_Task:_ Below are the records. Retype exactly the lines between the lines holding "S53T with target" and "## 5. N30S and L33I", inclusive.

[Stored items from a collection]
========================================================================
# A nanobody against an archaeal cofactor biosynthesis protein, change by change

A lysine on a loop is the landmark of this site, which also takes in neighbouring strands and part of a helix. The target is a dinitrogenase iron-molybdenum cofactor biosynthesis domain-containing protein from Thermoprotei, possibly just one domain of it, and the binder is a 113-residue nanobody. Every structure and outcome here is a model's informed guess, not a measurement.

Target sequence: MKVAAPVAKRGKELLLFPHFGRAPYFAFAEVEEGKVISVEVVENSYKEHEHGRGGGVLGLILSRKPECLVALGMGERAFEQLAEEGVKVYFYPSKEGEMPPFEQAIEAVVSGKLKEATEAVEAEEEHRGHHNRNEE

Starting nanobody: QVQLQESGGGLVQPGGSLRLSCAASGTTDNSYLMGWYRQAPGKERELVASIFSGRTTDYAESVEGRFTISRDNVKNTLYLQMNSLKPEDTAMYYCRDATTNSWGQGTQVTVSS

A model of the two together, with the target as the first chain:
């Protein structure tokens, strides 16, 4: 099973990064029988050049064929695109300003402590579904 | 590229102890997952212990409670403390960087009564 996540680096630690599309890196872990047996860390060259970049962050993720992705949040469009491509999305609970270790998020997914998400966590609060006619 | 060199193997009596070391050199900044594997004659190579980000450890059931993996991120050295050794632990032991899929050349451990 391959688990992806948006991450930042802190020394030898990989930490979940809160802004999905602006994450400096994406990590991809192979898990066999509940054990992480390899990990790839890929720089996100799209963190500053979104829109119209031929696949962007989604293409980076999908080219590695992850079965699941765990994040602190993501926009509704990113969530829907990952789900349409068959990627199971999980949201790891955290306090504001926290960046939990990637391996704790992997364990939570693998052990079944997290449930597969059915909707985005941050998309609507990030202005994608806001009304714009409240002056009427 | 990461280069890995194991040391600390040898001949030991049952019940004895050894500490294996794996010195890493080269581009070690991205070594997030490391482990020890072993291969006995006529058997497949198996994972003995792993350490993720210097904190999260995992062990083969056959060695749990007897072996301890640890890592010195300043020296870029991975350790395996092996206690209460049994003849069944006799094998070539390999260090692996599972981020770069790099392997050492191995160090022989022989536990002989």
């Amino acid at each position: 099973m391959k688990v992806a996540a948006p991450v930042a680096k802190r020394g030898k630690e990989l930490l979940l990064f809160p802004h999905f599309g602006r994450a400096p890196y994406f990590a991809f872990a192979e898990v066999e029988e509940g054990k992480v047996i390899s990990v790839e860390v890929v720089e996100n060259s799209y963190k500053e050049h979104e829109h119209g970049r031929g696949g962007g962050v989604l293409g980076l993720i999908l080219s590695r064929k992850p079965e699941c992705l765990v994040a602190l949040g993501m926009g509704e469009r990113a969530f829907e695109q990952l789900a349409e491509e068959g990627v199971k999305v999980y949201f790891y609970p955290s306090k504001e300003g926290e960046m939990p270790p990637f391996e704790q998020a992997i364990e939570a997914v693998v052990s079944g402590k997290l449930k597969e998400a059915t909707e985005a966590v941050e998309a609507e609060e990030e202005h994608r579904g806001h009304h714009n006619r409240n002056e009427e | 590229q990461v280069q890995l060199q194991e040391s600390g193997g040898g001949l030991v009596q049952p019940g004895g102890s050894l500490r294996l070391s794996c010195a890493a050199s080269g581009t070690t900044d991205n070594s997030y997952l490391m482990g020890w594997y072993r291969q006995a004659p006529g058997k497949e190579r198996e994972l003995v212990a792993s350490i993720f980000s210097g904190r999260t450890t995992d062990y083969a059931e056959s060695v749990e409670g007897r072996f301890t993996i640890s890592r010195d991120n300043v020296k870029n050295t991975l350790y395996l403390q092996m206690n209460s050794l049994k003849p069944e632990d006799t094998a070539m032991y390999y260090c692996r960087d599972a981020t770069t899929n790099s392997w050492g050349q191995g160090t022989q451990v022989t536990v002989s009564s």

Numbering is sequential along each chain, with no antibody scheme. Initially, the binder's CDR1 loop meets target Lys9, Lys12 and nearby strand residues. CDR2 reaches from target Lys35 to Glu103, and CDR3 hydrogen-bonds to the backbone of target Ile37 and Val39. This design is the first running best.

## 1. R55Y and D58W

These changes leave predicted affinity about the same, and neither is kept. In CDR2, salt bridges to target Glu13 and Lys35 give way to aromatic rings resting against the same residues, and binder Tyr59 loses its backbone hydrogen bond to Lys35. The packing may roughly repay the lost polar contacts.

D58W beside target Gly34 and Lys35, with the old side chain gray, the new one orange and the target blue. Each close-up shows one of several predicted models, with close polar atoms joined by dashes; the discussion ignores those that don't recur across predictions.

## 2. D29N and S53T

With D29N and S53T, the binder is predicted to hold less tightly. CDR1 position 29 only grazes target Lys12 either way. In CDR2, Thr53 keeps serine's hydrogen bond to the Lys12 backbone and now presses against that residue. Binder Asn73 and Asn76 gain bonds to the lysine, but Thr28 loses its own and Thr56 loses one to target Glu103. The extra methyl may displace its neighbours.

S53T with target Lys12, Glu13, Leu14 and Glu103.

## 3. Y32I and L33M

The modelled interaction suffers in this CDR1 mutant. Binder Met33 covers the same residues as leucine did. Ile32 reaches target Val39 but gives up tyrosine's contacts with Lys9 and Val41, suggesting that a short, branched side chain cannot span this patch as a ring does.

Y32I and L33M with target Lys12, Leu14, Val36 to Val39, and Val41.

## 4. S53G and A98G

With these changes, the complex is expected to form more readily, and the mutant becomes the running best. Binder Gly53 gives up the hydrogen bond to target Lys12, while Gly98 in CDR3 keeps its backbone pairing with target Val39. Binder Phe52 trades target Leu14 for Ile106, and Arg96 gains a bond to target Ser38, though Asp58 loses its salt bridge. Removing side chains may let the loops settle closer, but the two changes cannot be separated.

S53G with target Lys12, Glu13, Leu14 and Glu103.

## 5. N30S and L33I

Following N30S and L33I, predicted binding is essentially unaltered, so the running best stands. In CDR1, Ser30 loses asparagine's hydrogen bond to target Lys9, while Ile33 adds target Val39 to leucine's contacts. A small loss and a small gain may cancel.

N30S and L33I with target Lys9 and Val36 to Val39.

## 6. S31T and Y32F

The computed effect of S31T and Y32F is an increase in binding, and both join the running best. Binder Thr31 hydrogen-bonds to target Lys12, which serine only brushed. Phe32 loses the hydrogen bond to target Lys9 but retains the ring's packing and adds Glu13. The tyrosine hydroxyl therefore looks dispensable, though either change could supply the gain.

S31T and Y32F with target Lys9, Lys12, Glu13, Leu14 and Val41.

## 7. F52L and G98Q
========================================================================
_Finished exercise:_
S53T with target Lys12, Glu13, Leu14 and Glu103.

## 3. Y32I and L33M

The modelled interaction suffers in this CDR1 mutant. Binder Met33 covers the same residues as leucine did. Ile32 reaches target Val39 but gives up tyrosine's contacts with Lys9 and Val41, suggesting that a short, branched side chain cannot span this patch as a ring does.

Y32I and L33M with target Lys12, Leu14, Val36 to Val39, and Val41.

## 4. S53G and A98G

With these changes, the complex is expected to form more readily, and the mutant becomes the running best. Binder Gly53 gives up the hydrogen bond to target Lys12, while Gly98 in CDR3 keeps its backbone pairing with target Val39. Binder Phe52 trades target Leu14 for Ile106, and Arg96 gains a bond to target Ser38, though Asp58 loses its salt bridge. Removing side chains may let the loops settle closer, but the two changes cannot be separated.

S53G with target Lys12, Glu13, Leu14 and Glu103.

## 5. N30S and L33I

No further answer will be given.